Most people lack diligence. Money management tips don’t give results overnight. If you are following these tips, be patient. These tips work but only when you diligently follow them for over a long period of time.
Practice requires patience, which many people lack. They start out with enthusiasm but begin to lose it after a few months or so. This way, the effort they put in the beginning go to waste. Seeing their efforts not yielding rewards, they blame the tips. In reality, the tips failed because of their lack of patience, not because of outside factors.
The need for customization
The adage “not every shoe fits every foot” is extremely relevant when it comes to money management. Someone might have benefitted by following a particular strategy, doesn’t mean you’ll benefit much the same way. Hence, the need for customization.
Money management tips are mostly generic. Customization makes them personalized. How to personalize money management tips? Simple. Pick generic tips and then tailor them according to your earning ability and professional background.
Not every tip is useful for everyone. Saving tips would be useful to someone who makes a ton of money but doesn’t plan the future ahead. But people living hand to mouth would find those tips useless.
So before you complain that money management tips don’t work, make sure you didn’t follow generic tips but customized ones.
Not considering crisis situations
Ever seen someone, in the wake of a crisis, lamenting that their lives were great until the crisis threw everything off the track? I have. And I felt sorry for them.
I tried sympathizing with them, but a part of me held them accountable for their misery. Those people planned their future ahead without considering what’d happen in the event of a crisis. The lesson to be learned from this is that no matter how good of a planner you are, an act of God can make a mess of all your plans. Keep this in mind at the time of making financial plans, especially long-term plans.
Always save for rainy days. And learn to keep your hands away from the rainy day funds. I am not saying that by doing this, you could get yourself out of the hock. I am saying that you could greatly minimize the chance of your finances falling off the cliff in the event of a crisis.
Don’t follow conflicting ideas
It’s a general rule of thumb that the simpler and concise a strategy, the quicker you can expect results.
Money management strategies are aplenty. Following each and every one of them is impossible. Sure, the thought of adding more arrows (strategies) to your financial quiver sounds tempting, but it ultimately leads to a discordant mix of ideas. Instead, if you stick to one or two strategies, you’d get better and quicker results, and more importantly, understand the whole process of how you are getting results.
That’s one reason money management tips fail. People often lack the ability to select one strategy and discard other strategies. It’s so darn hard for them because they find multiple strategies useful and couldn’t make up their minds about which one to follow.
This is a rookie mistake. Look out for it if you are new to managing money.
Following non-actionable strategies
Following a non-actionable strategy is as good as following no strategy. Simply reading or listening to a strategy, and memorizing it is not enough. You need to put the strategy to use to see whether it secures the result you want.

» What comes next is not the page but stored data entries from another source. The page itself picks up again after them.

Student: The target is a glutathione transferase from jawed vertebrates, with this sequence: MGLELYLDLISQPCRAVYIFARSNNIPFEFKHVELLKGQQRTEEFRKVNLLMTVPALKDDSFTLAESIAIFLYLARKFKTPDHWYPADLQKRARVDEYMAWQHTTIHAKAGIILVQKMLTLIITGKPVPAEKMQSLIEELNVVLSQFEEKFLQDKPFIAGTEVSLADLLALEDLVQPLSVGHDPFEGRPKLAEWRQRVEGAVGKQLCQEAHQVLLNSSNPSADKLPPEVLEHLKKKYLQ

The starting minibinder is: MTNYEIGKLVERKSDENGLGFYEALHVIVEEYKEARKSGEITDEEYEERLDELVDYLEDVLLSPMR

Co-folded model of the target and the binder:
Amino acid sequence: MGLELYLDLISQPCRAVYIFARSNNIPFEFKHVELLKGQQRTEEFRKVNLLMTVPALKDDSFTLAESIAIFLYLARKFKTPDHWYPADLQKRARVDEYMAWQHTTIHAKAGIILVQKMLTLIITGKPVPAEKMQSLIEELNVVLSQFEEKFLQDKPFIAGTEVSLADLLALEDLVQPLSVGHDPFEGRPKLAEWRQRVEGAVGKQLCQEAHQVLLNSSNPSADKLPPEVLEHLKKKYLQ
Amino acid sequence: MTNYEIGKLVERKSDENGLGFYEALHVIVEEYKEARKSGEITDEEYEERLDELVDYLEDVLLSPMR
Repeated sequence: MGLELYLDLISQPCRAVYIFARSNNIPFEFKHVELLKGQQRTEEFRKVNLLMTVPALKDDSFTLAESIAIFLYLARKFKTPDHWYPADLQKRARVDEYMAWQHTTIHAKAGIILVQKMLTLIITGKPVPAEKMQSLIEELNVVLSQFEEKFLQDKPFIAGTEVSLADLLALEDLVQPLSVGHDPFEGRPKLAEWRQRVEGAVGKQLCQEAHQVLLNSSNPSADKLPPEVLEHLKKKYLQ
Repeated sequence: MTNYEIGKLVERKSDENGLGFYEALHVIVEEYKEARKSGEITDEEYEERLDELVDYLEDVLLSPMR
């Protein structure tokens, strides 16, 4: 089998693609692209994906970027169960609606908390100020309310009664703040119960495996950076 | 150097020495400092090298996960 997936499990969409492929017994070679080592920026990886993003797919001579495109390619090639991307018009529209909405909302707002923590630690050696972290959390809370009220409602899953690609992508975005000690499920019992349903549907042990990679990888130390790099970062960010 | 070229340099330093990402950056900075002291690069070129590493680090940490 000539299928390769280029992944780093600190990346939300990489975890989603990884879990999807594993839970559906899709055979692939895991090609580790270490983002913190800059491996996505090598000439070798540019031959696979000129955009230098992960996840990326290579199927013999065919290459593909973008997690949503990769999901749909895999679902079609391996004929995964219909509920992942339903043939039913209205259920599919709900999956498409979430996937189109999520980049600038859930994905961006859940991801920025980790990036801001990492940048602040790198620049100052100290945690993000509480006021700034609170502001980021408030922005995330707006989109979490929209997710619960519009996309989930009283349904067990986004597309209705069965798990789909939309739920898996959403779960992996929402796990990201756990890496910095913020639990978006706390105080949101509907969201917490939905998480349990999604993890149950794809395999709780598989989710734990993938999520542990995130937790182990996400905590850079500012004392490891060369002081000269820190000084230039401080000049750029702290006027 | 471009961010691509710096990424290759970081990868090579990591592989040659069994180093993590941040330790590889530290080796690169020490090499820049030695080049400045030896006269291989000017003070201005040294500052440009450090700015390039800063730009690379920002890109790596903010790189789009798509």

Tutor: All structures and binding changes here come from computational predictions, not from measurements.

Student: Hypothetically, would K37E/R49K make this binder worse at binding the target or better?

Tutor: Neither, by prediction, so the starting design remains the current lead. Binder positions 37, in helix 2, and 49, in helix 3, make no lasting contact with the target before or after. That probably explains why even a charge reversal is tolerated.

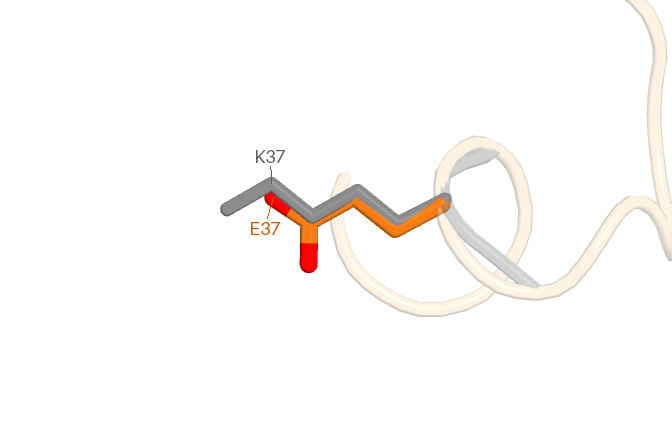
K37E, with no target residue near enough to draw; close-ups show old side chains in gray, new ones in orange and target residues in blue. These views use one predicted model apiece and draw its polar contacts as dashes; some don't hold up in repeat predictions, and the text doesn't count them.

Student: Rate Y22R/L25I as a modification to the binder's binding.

The problem is you cannot put all strategies to use. Not every strategy is applicable. Tracking essential expenses, for example, is one strategy that falls into the non-actionable category. Why is it non-actionable? Because you cannot stop these expenses. Making a list of necessary expenses, therefore, is pointless as you can never cut down on these expenses.
One reason people fail at managing money is that they follow strategies that aren’t actionable. Those people must realize that they are at fault for choosing an incorrect strategy, and rectify their mistake.
Follow all the strategies shared here, and let us know the result. And of course, don’t forget to experiment with them. Maybe by doing this you could come up with an even better strategy.